Его тон был, как обычно, беззаботным, но Милли уловила не высказанное вслух предупреждение. Замечательно! Теперь он думает, что после того, что между ними было, она наивно начала мечтать о счастливой семейной жизни. Это неправда! Ну, разве что лишь на секунду…
— То есть вы в целом ладите?
— Я же сказал, более или менее.
Не особо похоже на счастливую семью. Милли тяжело вздохнула. Пора прекращать думать в этом направлении и хотеть от Чейза того, чего он дать не мог. Судьба сыграла с ней злую шутку.
— Ну а ты? У тебя есть семья? — спросил Чейз.
— Родители и сестра.
— Вы близки?
— Да, — ответила Милли и осеклась. Хоть они и были близки, им она не рассказывала о своем браке так много, как Чейзу.
— Ага, значит, и не настолько уж и близки, — догадался он.
— Нет, на самом деле близки. Моя сестра Зои замечательная. Почти каждую неделю она забегает проведать меня, приносит мою любимую закуску и следит, чтобы я не работала слишком уж много.
— Любимую закуску?
— Да, начос с сыром.
— Как неизысканно, — рассмеялся Чейз. — Я думал, это будет горький шоколад или какой-нибудь экзотический шербет.
— Не такая уж я предсказуемая, да? — заметила Милли.
На мгновение все вернулось на круги своя. Она снова почувствовала ту легкость и веселье. Но что-то мрачное промелькнуло во взгляде Чейза, и он отвернулся к морю.
— Мы почти прибыли, — вскоре произнес он.
Отражающиеся в темной воде огни приближающейся Ангильи слегка подрагивали. Чейз поднялся и принялся колдовать над парусами. В полнейшей тишине их лодка причалила к пирсу, и он помог Милли сойти.

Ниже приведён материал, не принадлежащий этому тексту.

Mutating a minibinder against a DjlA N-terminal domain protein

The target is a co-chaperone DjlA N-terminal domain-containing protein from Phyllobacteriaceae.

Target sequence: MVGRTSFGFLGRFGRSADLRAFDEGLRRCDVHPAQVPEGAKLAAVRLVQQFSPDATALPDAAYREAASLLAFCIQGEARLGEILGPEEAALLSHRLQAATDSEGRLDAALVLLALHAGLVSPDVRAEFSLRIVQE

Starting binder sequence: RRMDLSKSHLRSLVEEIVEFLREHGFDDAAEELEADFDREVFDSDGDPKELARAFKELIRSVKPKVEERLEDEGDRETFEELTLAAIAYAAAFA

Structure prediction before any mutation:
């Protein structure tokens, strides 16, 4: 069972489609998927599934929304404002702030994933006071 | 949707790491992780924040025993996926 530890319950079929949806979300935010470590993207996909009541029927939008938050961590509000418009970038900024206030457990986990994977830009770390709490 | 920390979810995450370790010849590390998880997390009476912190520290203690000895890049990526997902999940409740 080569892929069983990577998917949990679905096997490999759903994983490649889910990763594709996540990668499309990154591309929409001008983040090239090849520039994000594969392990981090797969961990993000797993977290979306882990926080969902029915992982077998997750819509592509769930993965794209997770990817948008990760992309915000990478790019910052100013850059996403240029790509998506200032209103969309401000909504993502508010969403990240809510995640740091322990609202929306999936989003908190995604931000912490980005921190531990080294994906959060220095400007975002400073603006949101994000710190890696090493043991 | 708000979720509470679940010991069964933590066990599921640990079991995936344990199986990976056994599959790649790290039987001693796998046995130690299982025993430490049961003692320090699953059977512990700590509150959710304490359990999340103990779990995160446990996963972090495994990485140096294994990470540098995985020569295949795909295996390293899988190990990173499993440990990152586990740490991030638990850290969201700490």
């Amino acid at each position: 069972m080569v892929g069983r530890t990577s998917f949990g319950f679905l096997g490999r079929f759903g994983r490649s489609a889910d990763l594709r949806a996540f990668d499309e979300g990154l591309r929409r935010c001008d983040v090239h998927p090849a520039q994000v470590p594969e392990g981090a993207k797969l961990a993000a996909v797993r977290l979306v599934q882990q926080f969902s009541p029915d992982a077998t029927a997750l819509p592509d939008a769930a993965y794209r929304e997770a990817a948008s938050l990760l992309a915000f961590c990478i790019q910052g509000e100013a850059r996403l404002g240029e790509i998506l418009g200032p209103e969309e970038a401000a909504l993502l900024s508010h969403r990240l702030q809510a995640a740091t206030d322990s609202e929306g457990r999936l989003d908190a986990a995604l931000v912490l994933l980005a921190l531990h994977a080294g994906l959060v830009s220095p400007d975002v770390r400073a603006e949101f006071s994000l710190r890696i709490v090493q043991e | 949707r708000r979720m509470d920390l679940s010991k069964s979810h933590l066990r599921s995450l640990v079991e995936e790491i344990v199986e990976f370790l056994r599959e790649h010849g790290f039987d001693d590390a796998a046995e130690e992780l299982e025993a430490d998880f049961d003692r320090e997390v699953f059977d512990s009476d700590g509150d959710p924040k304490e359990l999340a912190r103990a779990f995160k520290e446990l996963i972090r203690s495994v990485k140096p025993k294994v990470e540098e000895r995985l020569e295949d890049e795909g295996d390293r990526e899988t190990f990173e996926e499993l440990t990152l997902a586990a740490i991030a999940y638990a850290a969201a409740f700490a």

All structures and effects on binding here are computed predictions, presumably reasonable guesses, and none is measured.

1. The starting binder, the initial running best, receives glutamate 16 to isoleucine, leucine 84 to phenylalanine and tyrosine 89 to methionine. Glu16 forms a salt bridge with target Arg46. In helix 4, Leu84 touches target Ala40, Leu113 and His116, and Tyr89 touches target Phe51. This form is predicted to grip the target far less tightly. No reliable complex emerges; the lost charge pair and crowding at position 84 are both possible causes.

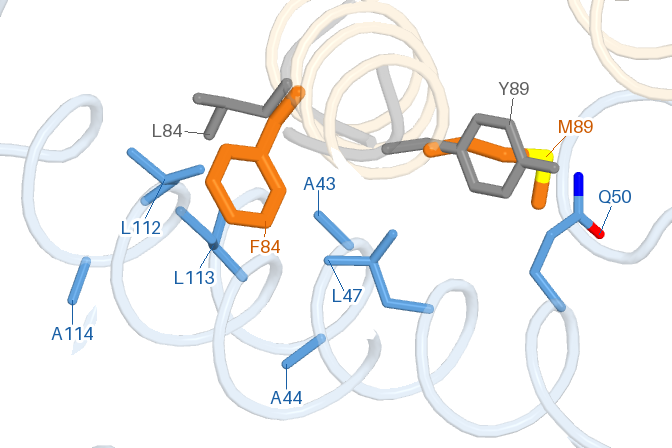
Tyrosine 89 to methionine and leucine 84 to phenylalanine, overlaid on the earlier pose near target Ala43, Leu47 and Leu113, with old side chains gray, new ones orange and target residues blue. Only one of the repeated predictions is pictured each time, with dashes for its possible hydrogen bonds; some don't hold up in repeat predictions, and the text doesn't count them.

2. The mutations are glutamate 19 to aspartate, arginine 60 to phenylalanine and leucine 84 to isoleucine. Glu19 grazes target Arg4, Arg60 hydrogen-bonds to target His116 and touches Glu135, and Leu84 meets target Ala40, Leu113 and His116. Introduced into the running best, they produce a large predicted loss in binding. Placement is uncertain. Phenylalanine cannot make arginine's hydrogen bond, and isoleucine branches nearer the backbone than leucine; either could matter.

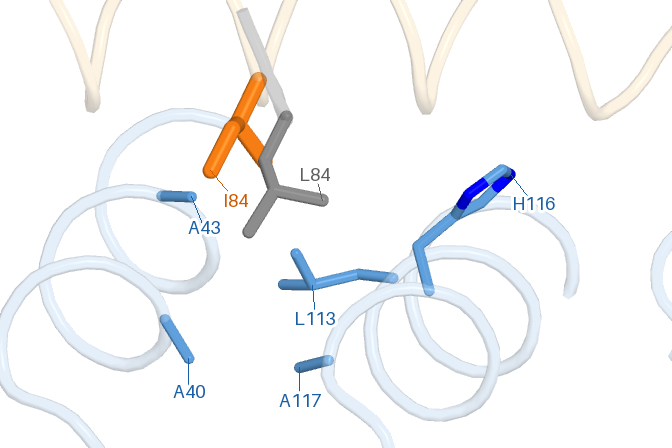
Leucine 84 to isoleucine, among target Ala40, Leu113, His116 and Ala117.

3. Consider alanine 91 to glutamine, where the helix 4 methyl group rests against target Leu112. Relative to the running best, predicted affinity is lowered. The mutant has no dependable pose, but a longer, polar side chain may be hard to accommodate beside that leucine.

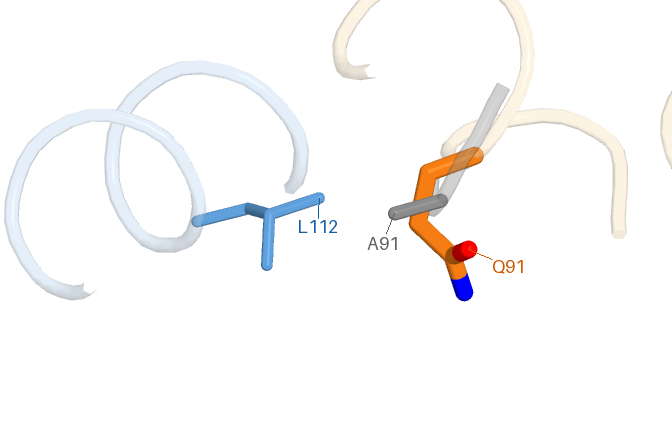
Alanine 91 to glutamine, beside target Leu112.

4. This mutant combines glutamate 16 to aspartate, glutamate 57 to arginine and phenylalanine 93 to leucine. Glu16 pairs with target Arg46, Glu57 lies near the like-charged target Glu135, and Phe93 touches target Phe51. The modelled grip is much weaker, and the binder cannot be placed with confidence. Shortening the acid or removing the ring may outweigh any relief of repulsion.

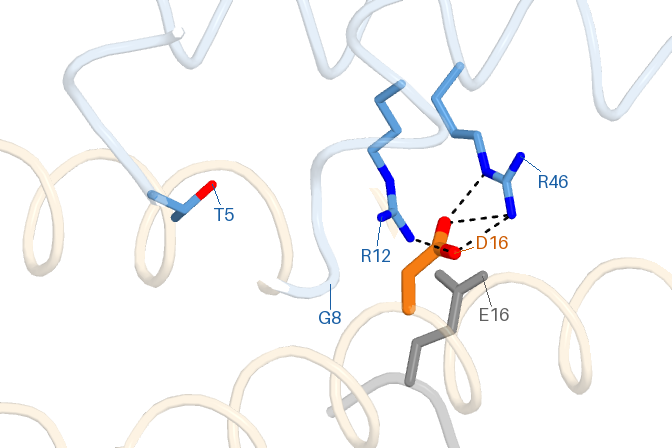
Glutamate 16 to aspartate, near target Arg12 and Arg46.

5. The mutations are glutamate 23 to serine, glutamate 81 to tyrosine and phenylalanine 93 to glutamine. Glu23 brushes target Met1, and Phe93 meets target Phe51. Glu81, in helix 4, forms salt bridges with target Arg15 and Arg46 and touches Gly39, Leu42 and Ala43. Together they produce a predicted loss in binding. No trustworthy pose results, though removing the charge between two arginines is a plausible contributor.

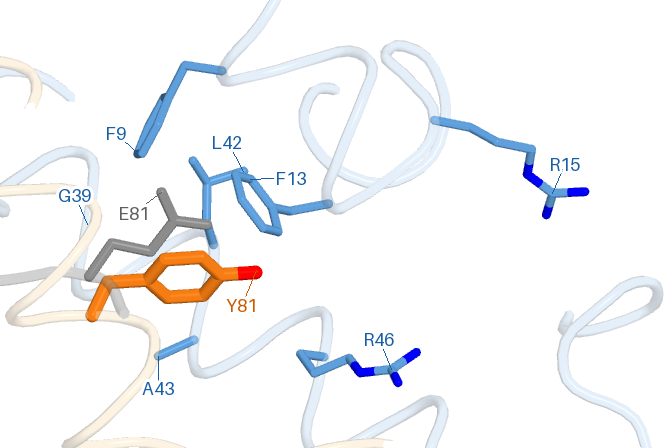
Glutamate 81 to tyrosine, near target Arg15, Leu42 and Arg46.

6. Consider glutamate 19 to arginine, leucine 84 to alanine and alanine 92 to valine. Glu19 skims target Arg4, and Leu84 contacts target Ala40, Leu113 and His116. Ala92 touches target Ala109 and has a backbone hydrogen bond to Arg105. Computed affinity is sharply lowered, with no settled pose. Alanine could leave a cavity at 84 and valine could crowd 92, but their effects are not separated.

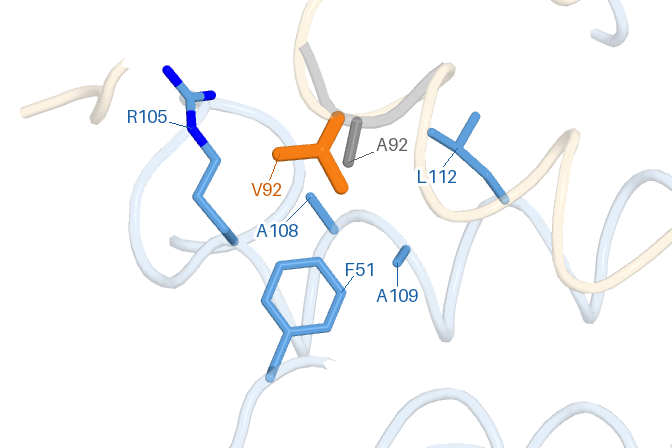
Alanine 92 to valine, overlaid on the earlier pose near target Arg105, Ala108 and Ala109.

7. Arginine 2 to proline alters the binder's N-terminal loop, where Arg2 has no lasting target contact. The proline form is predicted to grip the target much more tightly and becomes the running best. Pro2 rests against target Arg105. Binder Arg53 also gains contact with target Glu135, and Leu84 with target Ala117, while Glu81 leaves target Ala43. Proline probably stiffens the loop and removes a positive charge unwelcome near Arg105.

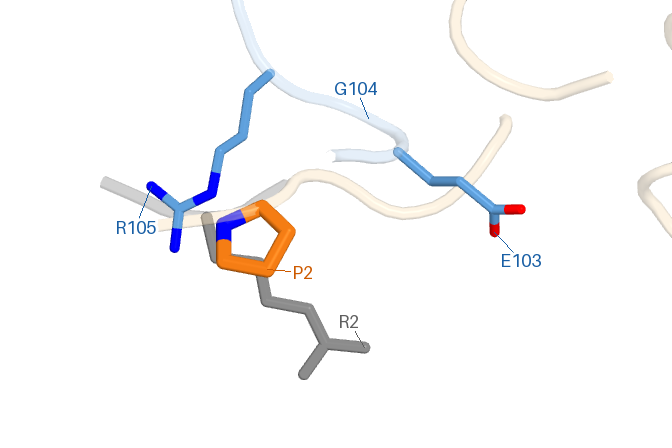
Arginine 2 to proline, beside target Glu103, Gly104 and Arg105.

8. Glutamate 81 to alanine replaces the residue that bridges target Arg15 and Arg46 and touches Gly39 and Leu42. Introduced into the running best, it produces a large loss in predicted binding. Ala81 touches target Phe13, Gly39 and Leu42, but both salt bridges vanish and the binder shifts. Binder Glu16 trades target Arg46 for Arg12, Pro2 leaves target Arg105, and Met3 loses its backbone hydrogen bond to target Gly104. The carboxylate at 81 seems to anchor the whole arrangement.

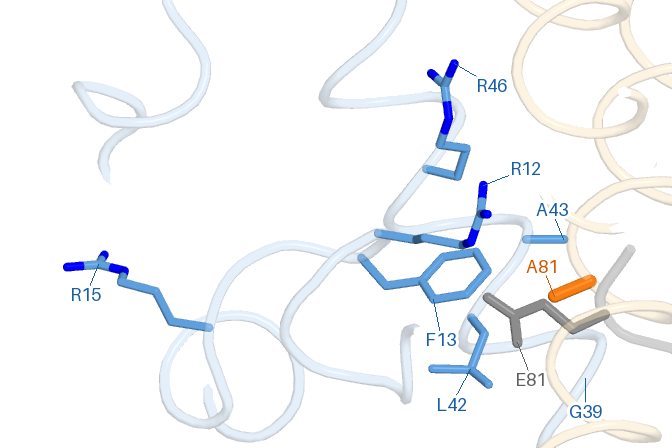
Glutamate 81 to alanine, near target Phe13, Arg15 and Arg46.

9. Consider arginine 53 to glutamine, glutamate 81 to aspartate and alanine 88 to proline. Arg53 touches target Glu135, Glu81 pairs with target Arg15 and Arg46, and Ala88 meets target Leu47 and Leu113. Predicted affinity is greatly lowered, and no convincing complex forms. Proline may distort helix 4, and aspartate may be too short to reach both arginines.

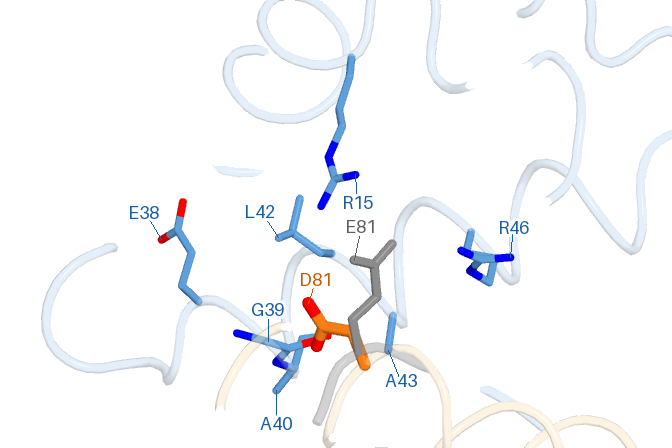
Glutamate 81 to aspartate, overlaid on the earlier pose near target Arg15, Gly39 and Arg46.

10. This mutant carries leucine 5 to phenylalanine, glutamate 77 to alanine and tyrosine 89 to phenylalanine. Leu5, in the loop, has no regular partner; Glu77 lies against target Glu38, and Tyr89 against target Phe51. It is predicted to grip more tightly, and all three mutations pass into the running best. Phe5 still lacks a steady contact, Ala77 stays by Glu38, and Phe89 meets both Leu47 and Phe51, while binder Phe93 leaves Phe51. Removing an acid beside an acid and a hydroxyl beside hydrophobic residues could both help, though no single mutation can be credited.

Ресторан находился прямо на пляже — маленький белый домик с коричневой черепицей — один из десятков таких же. Наконец выбравшись с острова с напыщенными богачами, Милли почувствовала, как настроение улучшается. Здесь все было обычным. Тощий кот лежал на каменном заборе, опоясывающем берег. Дети играли в мяч в тусклом свете.